TASK DESCRIPTION
Please give the lines below again exactly as they stand, from the one that contains "Ala6→Leu with target Met1 and Leu21." up to and including the one that contains "Engineer: Leu19→Asp with Arg30→Val?", leaving all pictures out.

::::::::

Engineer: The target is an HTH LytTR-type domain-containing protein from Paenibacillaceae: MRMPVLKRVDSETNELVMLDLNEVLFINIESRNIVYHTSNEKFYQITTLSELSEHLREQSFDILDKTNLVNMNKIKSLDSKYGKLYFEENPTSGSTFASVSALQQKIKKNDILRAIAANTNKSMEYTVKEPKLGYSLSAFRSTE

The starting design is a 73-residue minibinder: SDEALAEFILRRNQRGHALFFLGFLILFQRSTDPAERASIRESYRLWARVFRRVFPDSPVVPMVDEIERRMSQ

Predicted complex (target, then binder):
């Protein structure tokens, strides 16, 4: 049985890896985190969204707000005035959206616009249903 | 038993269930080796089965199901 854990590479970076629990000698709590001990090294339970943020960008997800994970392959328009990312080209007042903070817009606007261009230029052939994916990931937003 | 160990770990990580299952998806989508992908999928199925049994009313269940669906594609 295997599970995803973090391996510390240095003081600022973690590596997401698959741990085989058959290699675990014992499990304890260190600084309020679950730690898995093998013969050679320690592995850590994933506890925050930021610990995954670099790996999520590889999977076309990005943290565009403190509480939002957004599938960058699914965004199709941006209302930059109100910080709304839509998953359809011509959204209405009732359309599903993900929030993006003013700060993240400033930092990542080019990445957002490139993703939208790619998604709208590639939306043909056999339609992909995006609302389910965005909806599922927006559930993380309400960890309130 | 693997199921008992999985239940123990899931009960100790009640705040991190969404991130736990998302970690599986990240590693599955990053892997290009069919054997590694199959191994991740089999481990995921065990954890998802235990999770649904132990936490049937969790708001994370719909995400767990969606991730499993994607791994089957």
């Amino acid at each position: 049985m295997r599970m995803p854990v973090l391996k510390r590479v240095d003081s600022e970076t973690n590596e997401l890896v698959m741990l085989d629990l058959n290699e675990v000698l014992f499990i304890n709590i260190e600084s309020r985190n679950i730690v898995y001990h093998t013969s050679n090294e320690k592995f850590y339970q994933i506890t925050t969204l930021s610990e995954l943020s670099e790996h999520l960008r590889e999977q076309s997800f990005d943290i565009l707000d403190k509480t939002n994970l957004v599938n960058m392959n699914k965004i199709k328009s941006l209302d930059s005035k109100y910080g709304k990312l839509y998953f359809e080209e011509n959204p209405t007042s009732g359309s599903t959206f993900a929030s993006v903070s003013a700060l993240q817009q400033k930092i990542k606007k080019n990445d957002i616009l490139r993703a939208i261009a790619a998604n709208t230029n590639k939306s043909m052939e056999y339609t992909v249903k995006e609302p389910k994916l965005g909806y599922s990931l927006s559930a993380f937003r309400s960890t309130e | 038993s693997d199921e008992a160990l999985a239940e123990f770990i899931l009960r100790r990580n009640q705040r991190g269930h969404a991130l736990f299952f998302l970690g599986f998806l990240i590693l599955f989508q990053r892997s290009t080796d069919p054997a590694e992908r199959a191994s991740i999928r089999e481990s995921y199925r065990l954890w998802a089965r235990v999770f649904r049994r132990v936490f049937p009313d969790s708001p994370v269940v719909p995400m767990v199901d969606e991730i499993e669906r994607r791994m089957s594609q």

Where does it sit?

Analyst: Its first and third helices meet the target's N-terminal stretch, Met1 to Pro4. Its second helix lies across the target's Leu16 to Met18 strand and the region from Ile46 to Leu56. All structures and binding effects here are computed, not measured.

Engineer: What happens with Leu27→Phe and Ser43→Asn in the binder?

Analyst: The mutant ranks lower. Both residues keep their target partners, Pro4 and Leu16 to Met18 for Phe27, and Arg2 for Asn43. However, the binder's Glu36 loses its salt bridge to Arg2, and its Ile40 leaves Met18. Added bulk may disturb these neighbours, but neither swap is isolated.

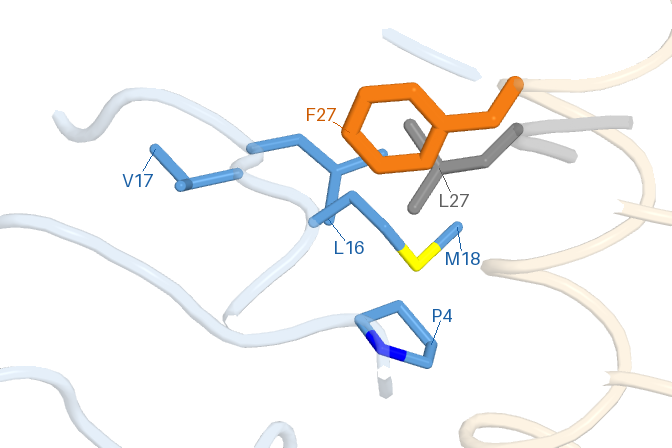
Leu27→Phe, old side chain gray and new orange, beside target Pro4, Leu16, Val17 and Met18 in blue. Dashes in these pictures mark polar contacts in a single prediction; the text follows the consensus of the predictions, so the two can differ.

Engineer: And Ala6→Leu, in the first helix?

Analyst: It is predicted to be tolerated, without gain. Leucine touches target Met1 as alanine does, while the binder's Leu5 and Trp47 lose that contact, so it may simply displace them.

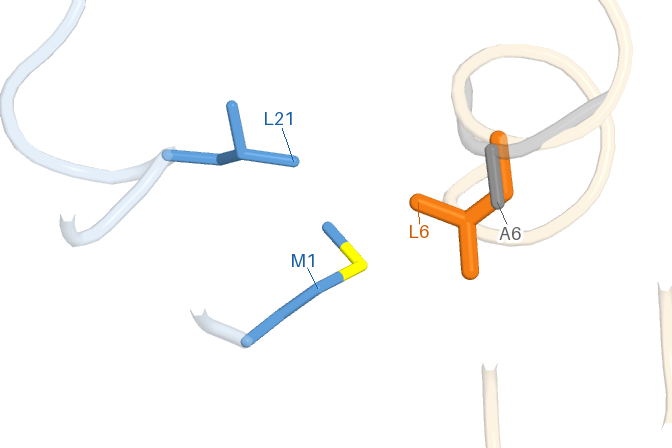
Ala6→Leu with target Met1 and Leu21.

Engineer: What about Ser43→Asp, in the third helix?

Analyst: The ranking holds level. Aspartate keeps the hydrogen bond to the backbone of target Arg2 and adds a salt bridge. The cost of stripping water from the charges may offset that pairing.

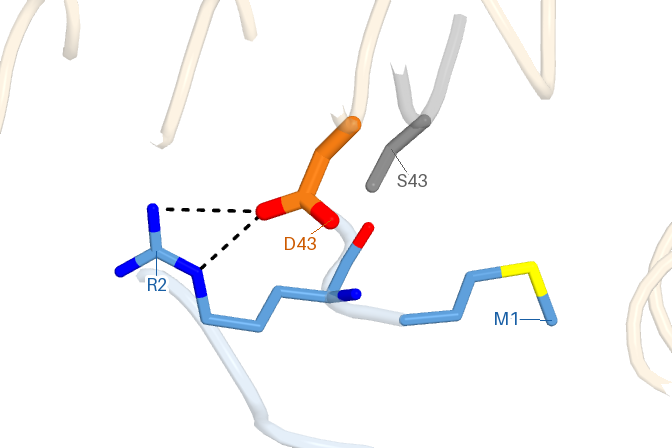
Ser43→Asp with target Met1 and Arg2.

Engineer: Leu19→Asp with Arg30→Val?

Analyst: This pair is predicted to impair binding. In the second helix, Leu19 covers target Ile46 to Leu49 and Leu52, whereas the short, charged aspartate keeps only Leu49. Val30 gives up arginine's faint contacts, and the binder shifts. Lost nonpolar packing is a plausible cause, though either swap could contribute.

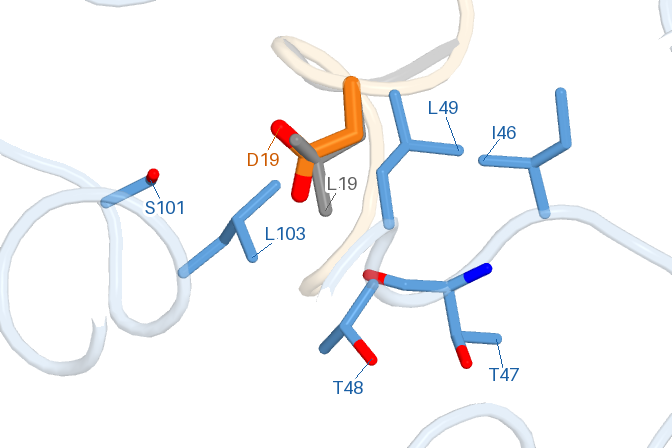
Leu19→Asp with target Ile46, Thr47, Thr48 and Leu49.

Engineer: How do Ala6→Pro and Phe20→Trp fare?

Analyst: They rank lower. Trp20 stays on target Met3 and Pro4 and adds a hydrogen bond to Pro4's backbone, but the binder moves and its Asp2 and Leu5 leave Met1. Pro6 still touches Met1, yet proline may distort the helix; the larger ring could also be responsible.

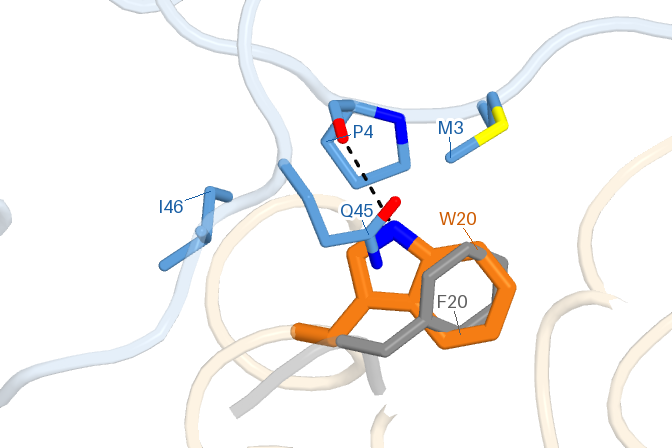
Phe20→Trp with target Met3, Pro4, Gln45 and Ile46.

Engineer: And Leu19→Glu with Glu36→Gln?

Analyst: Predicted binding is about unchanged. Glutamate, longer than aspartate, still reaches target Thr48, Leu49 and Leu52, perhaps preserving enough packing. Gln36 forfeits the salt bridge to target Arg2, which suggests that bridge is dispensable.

::::::::

WRITTEN ANSWER
Ala6→Leu with target Met1 and Leu21.

Engineer: What about Ser43→Asp, in the third helix?

Analyst: The ranking holds level. Aspartate keeps the hydrogen bond to the backbone of target Arg2 and adds a salt bridge. The cost of stripping water from the charges may offset that pairing.

Ser43→Asp with target Met1 and Arg2.

Engineer: Leu19→Asp with Arg30→Val?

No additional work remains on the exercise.